DATA TO USE |

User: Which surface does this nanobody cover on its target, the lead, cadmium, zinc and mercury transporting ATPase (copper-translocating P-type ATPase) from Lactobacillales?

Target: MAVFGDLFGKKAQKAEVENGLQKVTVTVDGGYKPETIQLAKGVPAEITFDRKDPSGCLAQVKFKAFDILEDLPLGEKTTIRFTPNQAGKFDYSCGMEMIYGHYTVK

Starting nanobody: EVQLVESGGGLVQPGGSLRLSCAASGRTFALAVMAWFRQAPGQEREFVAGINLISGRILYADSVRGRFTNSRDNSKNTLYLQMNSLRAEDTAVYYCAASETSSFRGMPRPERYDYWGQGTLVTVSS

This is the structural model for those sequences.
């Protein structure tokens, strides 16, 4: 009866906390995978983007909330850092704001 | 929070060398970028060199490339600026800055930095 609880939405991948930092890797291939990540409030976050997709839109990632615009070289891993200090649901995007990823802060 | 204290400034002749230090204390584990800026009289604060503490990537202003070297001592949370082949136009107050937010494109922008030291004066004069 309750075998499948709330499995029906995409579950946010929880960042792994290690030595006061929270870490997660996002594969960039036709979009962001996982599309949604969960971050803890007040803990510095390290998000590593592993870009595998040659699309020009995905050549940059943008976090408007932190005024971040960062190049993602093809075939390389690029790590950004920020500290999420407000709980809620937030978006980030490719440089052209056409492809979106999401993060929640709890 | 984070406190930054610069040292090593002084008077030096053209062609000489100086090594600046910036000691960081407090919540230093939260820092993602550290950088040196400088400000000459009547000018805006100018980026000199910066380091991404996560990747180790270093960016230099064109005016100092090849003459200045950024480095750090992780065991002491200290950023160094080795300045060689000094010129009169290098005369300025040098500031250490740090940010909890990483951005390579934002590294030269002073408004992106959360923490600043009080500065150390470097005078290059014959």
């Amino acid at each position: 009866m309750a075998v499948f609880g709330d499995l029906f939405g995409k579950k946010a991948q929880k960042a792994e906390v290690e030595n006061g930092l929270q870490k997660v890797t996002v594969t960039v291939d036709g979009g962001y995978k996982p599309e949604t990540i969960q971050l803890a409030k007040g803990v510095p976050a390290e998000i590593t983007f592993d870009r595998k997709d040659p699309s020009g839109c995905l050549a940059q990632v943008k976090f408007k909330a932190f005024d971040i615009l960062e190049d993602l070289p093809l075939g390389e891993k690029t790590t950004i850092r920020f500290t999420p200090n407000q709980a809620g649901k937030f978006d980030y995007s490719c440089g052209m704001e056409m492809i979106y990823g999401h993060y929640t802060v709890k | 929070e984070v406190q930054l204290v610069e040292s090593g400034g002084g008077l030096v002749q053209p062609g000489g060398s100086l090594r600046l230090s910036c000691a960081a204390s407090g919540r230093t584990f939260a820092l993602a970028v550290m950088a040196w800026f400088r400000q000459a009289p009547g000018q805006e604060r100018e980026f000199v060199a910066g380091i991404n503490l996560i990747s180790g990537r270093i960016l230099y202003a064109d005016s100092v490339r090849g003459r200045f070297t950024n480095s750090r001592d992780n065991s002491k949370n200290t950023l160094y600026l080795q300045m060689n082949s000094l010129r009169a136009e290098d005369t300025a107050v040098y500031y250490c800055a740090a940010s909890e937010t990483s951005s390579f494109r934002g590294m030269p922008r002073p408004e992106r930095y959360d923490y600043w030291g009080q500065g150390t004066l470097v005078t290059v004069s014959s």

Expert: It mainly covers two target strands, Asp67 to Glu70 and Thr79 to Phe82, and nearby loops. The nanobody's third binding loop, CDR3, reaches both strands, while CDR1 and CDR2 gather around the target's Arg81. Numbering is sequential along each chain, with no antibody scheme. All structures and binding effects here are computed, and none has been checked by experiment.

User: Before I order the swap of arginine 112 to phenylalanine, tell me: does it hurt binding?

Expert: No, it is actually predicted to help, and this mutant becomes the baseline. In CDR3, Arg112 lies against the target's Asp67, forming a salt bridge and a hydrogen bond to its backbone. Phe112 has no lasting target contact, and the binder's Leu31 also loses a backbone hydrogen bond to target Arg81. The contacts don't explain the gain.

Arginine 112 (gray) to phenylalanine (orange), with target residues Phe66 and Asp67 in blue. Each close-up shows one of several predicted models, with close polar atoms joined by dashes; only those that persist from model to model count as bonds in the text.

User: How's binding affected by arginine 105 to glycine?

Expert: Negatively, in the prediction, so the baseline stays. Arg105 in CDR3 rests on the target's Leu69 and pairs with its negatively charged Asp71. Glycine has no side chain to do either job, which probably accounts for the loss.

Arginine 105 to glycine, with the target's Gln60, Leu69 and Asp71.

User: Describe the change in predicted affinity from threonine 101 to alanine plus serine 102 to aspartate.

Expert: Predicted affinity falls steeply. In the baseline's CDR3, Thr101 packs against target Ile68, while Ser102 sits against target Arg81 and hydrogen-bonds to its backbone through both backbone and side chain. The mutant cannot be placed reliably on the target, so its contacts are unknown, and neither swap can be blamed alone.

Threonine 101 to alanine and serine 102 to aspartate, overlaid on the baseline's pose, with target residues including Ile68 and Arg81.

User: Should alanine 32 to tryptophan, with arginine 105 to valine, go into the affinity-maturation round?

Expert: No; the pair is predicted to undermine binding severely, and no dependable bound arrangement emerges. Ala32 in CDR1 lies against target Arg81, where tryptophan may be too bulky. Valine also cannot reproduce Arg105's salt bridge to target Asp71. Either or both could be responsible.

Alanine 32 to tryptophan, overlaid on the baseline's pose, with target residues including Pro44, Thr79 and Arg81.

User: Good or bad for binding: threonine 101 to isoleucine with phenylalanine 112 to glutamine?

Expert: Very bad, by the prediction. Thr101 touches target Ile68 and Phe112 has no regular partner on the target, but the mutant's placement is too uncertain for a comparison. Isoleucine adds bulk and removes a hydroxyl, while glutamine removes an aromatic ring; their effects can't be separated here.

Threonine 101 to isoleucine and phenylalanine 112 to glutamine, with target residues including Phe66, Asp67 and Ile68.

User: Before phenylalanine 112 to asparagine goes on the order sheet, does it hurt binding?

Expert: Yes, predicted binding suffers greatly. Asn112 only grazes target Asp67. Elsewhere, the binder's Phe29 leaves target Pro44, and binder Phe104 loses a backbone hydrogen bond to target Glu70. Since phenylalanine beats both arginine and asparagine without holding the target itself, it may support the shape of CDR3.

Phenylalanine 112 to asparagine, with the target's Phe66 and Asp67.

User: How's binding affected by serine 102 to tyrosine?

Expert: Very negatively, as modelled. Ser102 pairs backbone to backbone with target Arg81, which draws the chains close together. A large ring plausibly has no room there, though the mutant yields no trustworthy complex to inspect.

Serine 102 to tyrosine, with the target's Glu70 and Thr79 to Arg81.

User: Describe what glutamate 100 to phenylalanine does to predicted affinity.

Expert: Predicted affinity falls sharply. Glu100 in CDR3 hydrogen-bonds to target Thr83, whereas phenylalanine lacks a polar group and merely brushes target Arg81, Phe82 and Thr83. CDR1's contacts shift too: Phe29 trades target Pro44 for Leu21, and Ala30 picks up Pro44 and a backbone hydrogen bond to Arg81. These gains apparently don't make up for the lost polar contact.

AIM OF THE TASK | Top to bottom, transcribe every line above exactly.

PROBLEM SOLUTION |
User: Which surface does this nanobody cover on its target, the lead, cadmium, zinc and mercury transporting ATPase (copper-translocating P-type ATPase) from Lactobacillales?

Target: MAVFGDLFGKKAQKAEVENGLQKVTVTVDGGYKPETIQLAKGVPAEITFDRKDPSGCLAQVKFKAFDILEDLPLGEKTTIRFTPNQAGKFDYSCGMEMIYGHYTVK

Starting nanobody: EVQLVESGGGLVQPGGSLRLSCAASGRTFALAVMAWFRQAPGQEREFVAGINLISGRILYADSVRGRFTNSRDNSKNTLYLQMNSLRAEDTAVYYCAASETSSFRGMPRPERYDYWGQGTLVTVSS

This is the structural model for those sequences.
């Protein structure tokens, strides 16, 4: 009866906390995978983007909330850092704001 | 929070060398970028060199490339600026800055930095 609880939405991948930092890797291939990540409030976050997709839109990632615009070289891993200090649901995007990823802060 | 204290400034002749230090204390584990800026009289604060503490990537202003070297001592949370082949136009107050937010494109922008030291004066004069 309750075998499948709330499995029906995409579950946010929880960042792994290690030595006061929270870490997660996002594969960039036709979009962001996982599309949604969960971050803890007040803990510095390290998000590593592993870009595998040659699309020009995905050549940059943008976090408007932190005024971040960062190049993602093809075939390389690029790590950004920020500290999420407000709980809620937030978006980030490719440089052209056409492809979106999401993060929640709890 | 984070406190930054610069040292090593002084008077030096053209062609000489100086090594600046910036000691960081407090919540230093939260820092993602550290950088040196400088400000000459009547000018805006100018980026000199910066380091991404996560990747180790270093960016230099064109005016100092090849003459200045950024480095750090992780065991002491200290950023160094080795300045060689000094010129009169290098005369300025040098500031250490740090940010909890990483951005390579934002590294030269002073408004992106959360923490600043009080500065150390470097005078290059014959």
């Amino acid at each position: 009866m309750a075998v499948f609880g709330d499995l029906f939405g995409k579950k946010a991948q929880k960042a792994e906390v290690e030595n006061g930092l929270q870490k997660v890797t996002v594969t960039v291939d036709g979009g962001y995978k996982p599309e949604t990540i969960q971050l803890a409030k007040g803990v510095p976050a390290e998000i590593t983007f592993d870009r595998k997709d040659p699309s020009g839109c995905l050549a940059q990632v943008k976090f408007k909330a932190f005024d971040i615009l960062e190049d993602l070289p093809l075939g390389e891993k690029t790590t950004i850092r920020f500290t999420p200090n407000q709980a809620g649901k937030f978006d980030y995007s490719c440089g052209m704001e056409m492809i979106y990823g999401h993060y929640t802060v709890k | 929070e984070v406190q930054l204290v610069e040292s090593g400034g002084g008077l030096v002749q053209p062609g000489g060398s100086l090594r600046l230090s910036c000691a960081a204390s407090g919540r230093t584990f939260a820092l993602a970028v550290m950088a040196w800026f400088r400000q000459a009289p009547g000018q805006e604060r100018e980026f000199v060199a910066g380091i991404n503490l996560i990747s180790g990537r270093i960016l230099y202003a064109d005016s100092v490339r090849g003459r200045f070297t950024n480095s750090r001592d992780n065991s002491k949370n200290t950023l160094y600026l080795q300045m060689n082949s000094l010129r009169a136009e290098d005369t300025a107050v040098y500031y250490c800055a740090a940010s909890e937010t990483s951005s390579f494109r934002g590294m030269p922008r002073p408004e992106r930095y959360d923490y600043w030291g009080q500065g150390t004066l470097v005078t290059v004069s014959s």

Expert: It mainly covers two target strands, Asp67 to Glu70 and Thr79 to Phe82, and nearby loops. The nanobody's third binding loop, CDR3, reaches both strands, while CDR1 and CDR2 gather around the target's Arg81. Numbering is sequential along each chain, with no antibody scheme. All structures and binding effects here are computed, and none has been checked by experiment.

User: Before I order the swap of arginine 112 to phenylalanine, tell me: does it hurt binding?

Expert: No, it is actually predicted to help, and this mutant becomes the baseline. In CDR3, Arg112 lies against the target's Asp67, forming a salt bridge and a hydrogen bond to its backbone. Phe112 has no lasting target contact, and the binder's Leu31 also loses a backbone hydrogen bond to target Arg81. The contacts don't explain the gain.

Arginine 112 (gray) to phenylalanine (orange), with target residues Phe66 and Asp67 in blue. Each close-up shows one of several predicted models, with close polar atoms joined by dashes; only those that persist from model to model count as bonds in the text.

User: How's binding affected by arginine 105 to glycine?

Expert: Negatively, in the prediction, so the baseline stays. Arg105 in CDR3 rests on the target's Leu69 and pairs with its negatively charged Asp71. Glycine has no side chain to do either job, which probably accounts for the loss.

Arginine 105 to glycine, with the target's Gln60, Leu69 and Asp71.

User: Describe the change in predicted affinity from threonine 101 to alanine plus serine 102 to aspartate.

Expert: Predicted affinity falls steeply. In the baseline's CDR3, Thr101 packs against target Ile68, while Ser102 sits against target Arg81 and hydrogen-bonds to its backbone through both backbone and side chain. The mutant cannot be placed reliably on the target, so its contacts are unknown, and neither swap can be blamed alone.

Threonine 101 to alanine and serine 102 to aspartate, overlaid on the baseline's pose, with target residues including Ile68 and Arg81.

User: Should alanine 32 to tryptophan, with arginine 105 to valine, go into the affinity-maturation round?

Expert: No; the pair is predicted to undermine binding severely, and no dependable bound arrangement emerges. Ala32 in CDR1 lies against target Arg81, where tryptophan may be too bulky. Valine also cannot reproduce Arg105's salt bridge to target Asp71. Either or both could be responsible.

Alanine 32 to tryptophan, overlaid on the baseline's pose, with target residues including Pro44, Thr79 and Arg81.

User: Good or bad for binding: threonine 101 to isoleucine with phenylalanine 112 to glutamine?

Expert: Very bad, by the prediction. Thr101 touches target Ile68 and Phe112 has no regular partner on the target, but the mutant's placement is too uncertain for a comparison. Isoleucine adds bulk and removes a hydroxyl, while glutamine removes an aromatic ring; their effects can't be separated here.

Threonine 101 to isoleucine and phenylalanine 112 to glutamine, with target residues including Phe66, Asp67 and Ile68.

User: Before phenylalanine 112 to asparagine goes on the order sheet, does it hurt binding?

Expert: Yes, predicted binding suffers greatly. Asn112 only grazes target Asp67. Elsewhere, the binder's Phe29 leaves target Pro44, and binder Phe104 loses a backbone hydrogen bond to target Glu70. Since phenylalanine beats both arginine and asparagine without holding the target itself, it may support the shape of CDR3.

Phenylalanine 112 to asparagine, with the target's Phe66 and Asp67.

User: How's binding affected by serine 102 to tyrosine?

Expert: Very negatively, as modelled. Ser102 pairs backbone to backbone with target Arg81, which draws the chains close together. A large ring plausibly has no room there, though the mutant yields no trustworthy complex to inspect.

Serine 102 to tyrosine, with the target's Glu70 and Thr79 to Arg81.

User: Describe what glutamate 100 to phenylalanine does to predicted affinity.

Expert: Predicted affinity falls sharply. Glu100 in CDR3 hydrogen-bonds to target Thr83, whereas phenylalanine lacks a polar group and merely brushes target Arg81, Phe82 and Thr83. CDR1's contacts shift too: Phe29 trades target Pro44 for Leu21, and Ala30 picks up Pro44 and a backbone hydrogen bond to Arg81. These gains apparently don't make up for the lost polar contact.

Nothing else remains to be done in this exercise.